Neurodon:
targeting cellular stress,
revolutionizing medicine

Pipeline

Targeted Disease
Cellular Discovery Lead Optimization IND-Enabling Clinical Trials

Diabetes Type 1 & 2

SERCA has been shown to be impaired in diabetic patients, leading to low ER calcium and thus impaired ability for the ER to produce insulin.

Neurodon’s first-in-class drug candidates target dysfunctional calcium homeostasis in pancreatic β-cells and have the potential to attenuate pancreatic β-cell death.

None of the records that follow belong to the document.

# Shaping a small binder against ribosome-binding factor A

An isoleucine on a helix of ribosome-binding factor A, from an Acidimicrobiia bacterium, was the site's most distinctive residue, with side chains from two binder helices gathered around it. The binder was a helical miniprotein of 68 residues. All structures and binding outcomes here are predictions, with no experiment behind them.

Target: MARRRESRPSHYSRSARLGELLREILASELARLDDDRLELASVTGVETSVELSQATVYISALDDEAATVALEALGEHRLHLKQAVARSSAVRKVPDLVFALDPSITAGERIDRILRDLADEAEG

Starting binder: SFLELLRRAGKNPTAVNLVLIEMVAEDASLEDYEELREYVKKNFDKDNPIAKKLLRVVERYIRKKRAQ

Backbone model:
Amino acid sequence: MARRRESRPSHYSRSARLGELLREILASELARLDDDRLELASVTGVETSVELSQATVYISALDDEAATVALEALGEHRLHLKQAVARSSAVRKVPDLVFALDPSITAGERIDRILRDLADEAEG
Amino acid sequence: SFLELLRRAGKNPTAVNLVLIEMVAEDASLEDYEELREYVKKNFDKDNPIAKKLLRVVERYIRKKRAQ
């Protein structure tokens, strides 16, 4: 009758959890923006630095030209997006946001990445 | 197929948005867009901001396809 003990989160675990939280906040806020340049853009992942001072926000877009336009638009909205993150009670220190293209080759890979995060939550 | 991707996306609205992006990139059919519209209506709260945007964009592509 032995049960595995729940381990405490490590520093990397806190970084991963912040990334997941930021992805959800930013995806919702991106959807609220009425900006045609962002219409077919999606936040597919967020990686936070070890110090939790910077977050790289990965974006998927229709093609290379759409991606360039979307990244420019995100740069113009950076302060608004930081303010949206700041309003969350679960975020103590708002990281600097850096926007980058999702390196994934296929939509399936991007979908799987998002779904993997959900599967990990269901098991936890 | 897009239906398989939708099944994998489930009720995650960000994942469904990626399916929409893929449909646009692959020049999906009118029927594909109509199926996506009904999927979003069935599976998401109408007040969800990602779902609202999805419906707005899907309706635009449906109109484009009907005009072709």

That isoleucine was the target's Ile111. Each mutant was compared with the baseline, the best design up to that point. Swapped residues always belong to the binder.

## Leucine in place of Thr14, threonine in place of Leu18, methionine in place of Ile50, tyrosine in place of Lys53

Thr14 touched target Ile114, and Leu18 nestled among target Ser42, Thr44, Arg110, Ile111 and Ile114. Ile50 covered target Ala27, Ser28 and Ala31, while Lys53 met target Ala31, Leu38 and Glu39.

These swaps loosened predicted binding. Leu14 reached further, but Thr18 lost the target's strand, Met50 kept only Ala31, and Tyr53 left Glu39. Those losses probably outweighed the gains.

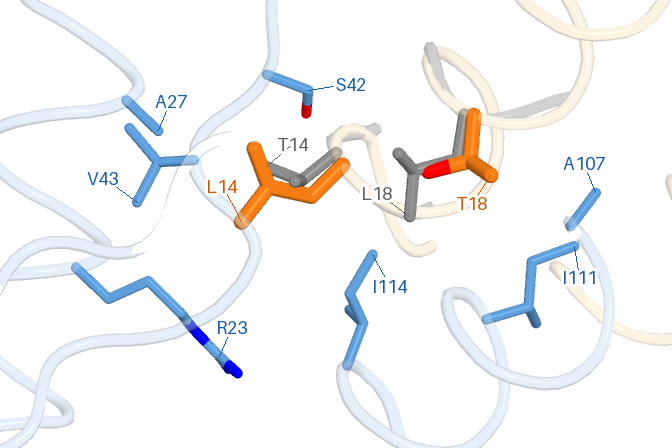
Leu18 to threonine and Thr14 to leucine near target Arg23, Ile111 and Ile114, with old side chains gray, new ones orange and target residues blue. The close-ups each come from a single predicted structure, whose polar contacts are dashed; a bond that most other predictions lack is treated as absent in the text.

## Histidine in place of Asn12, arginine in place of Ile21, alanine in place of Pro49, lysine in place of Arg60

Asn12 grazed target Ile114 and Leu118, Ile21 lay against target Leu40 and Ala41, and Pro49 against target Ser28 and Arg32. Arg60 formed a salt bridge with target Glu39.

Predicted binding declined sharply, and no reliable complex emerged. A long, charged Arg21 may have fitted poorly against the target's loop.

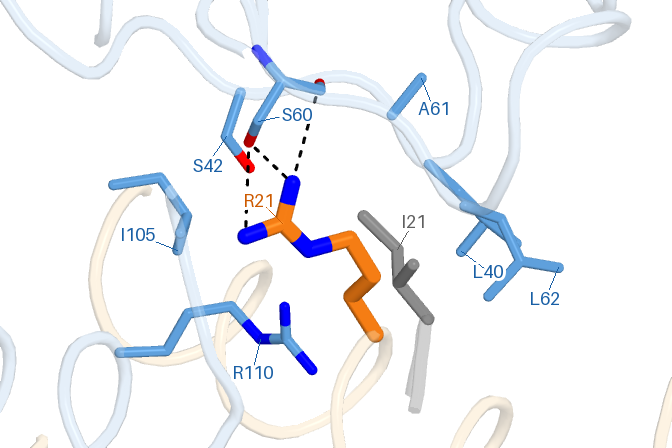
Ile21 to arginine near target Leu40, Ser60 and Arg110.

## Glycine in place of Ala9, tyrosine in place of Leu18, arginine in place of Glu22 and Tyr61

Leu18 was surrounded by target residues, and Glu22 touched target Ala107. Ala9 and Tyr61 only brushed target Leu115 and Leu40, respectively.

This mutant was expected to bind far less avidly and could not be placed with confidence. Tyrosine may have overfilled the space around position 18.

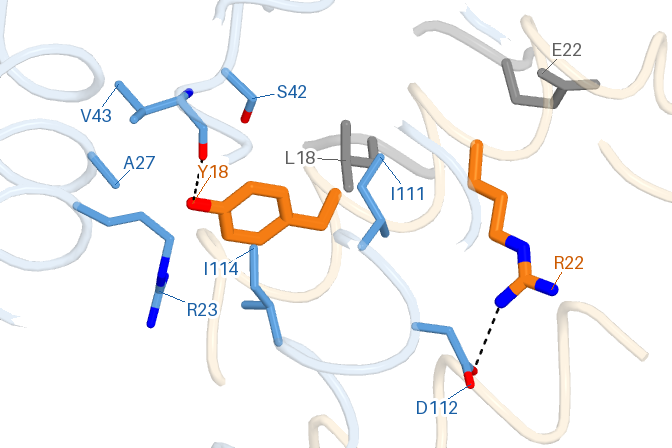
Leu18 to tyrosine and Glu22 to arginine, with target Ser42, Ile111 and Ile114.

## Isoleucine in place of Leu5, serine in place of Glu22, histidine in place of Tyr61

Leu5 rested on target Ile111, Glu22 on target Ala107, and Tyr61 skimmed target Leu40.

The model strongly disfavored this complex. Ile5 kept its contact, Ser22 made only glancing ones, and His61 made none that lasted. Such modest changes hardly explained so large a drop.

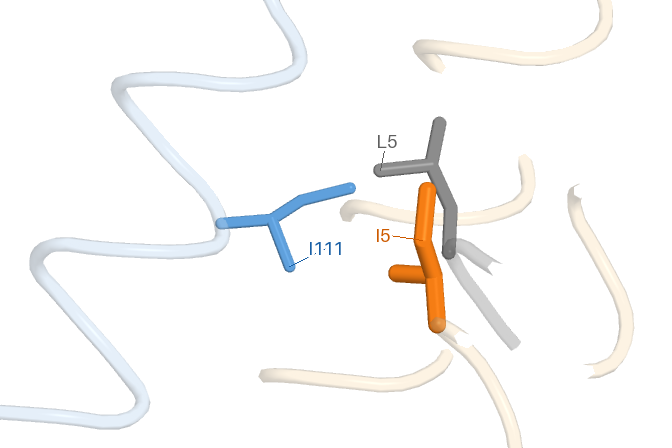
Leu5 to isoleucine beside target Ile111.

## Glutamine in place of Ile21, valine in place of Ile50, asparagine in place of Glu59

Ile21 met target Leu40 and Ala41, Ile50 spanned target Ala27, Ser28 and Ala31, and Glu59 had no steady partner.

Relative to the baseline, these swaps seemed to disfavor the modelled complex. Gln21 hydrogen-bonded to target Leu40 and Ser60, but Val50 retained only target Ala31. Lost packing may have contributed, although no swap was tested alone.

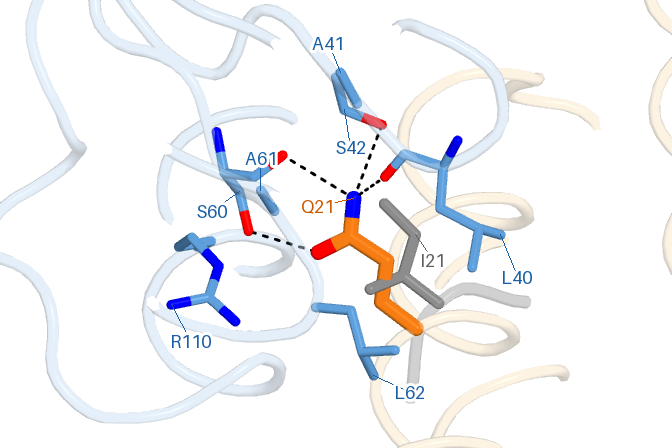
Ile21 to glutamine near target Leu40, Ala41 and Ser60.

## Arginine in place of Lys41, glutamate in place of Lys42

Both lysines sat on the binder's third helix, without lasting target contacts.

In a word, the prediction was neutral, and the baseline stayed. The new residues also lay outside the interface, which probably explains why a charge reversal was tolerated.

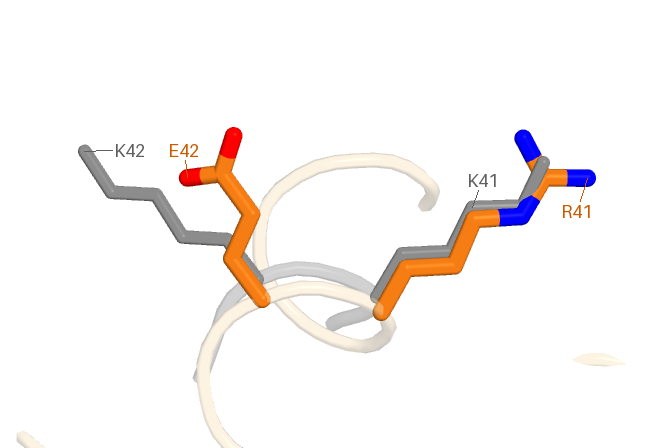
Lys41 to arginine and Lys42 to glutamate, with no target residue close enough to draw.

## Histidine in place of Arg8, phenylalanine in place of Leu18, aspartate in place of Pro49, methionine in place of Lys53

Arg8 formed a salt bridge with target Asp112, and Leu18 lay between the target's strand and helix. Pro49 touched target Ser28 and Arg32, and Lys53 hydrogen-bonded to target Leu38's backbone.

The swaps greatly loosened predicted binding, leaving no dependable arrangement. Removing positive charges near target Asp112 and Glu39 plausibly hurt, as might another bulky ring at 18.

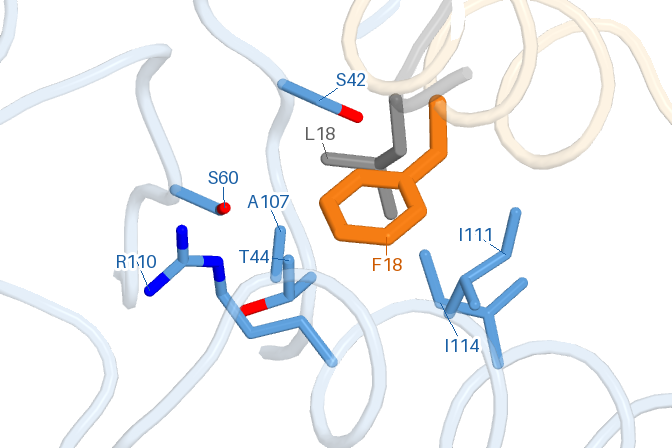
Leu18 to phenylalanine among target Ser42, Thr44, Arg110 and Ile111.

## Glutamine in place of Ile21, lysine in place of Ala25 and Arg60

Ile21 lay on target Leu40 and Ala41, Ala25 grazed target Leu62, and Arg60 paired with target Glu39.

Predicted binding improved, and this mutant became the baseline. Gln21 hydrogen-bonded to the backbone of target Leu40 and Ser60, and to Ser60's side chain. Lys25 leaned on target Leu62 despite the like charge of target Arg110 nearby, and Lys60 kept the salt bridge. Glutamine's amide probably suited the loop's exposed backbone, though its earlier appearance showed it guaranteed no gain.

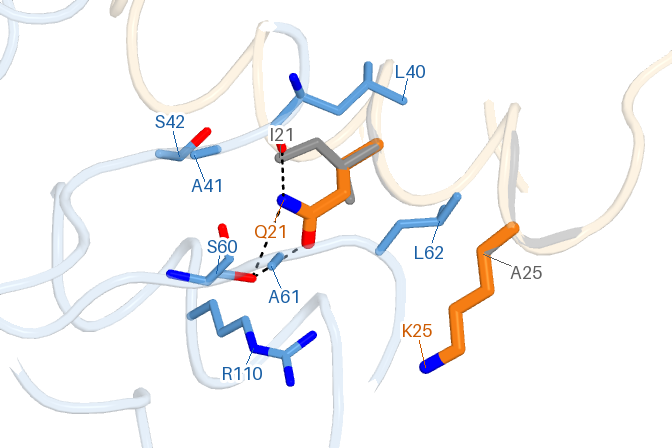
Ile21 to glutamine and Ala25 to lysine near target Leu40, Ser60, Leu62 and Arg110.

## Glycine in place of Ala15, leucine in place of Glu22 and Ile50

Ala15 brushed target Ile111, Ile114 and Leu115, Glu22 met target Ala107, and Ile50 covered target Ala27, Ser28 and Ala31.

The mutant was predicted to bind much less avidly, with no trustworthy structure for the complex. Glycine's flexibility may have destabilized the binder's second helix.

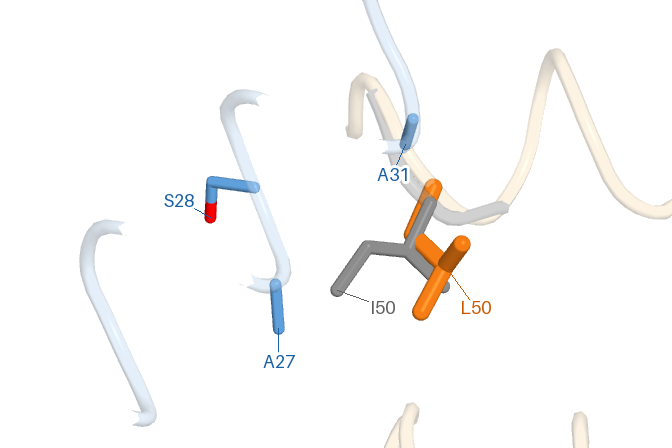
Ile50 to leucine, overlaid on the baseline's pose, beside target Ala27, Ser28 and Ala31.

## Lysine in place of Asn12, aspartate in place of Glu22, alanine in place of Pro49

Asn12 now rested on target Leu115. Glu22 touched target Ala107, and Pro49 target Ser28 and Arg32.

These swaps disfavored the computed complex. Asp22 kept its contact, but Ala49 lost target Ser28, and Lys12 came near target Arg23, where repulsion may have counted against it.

In preclinical studies, NRDN-101 has been shown to:
  • Protect human pancreatic islet cells
  • Lower blood glucose
  • Increase insulin response
  • Lower HbA1c
  • Improve various metabolic parameters
  • Reverse the diabetic phenotype in animal models for weeks after dosing is stopped

Alzheimer’s Disease

Neurodon’s compounds approach Alzheimer’s in a novel way. Instead of targeting amyloid plaques, a tactic that has not been successful to date in competitor therapies, we target cellular calcium homeostasis in hippocampal neurons, which is disrupted calcium is upstream from several pathological features, by addressing neuroinflammation, tau phosphorylation and amyloid aggregation.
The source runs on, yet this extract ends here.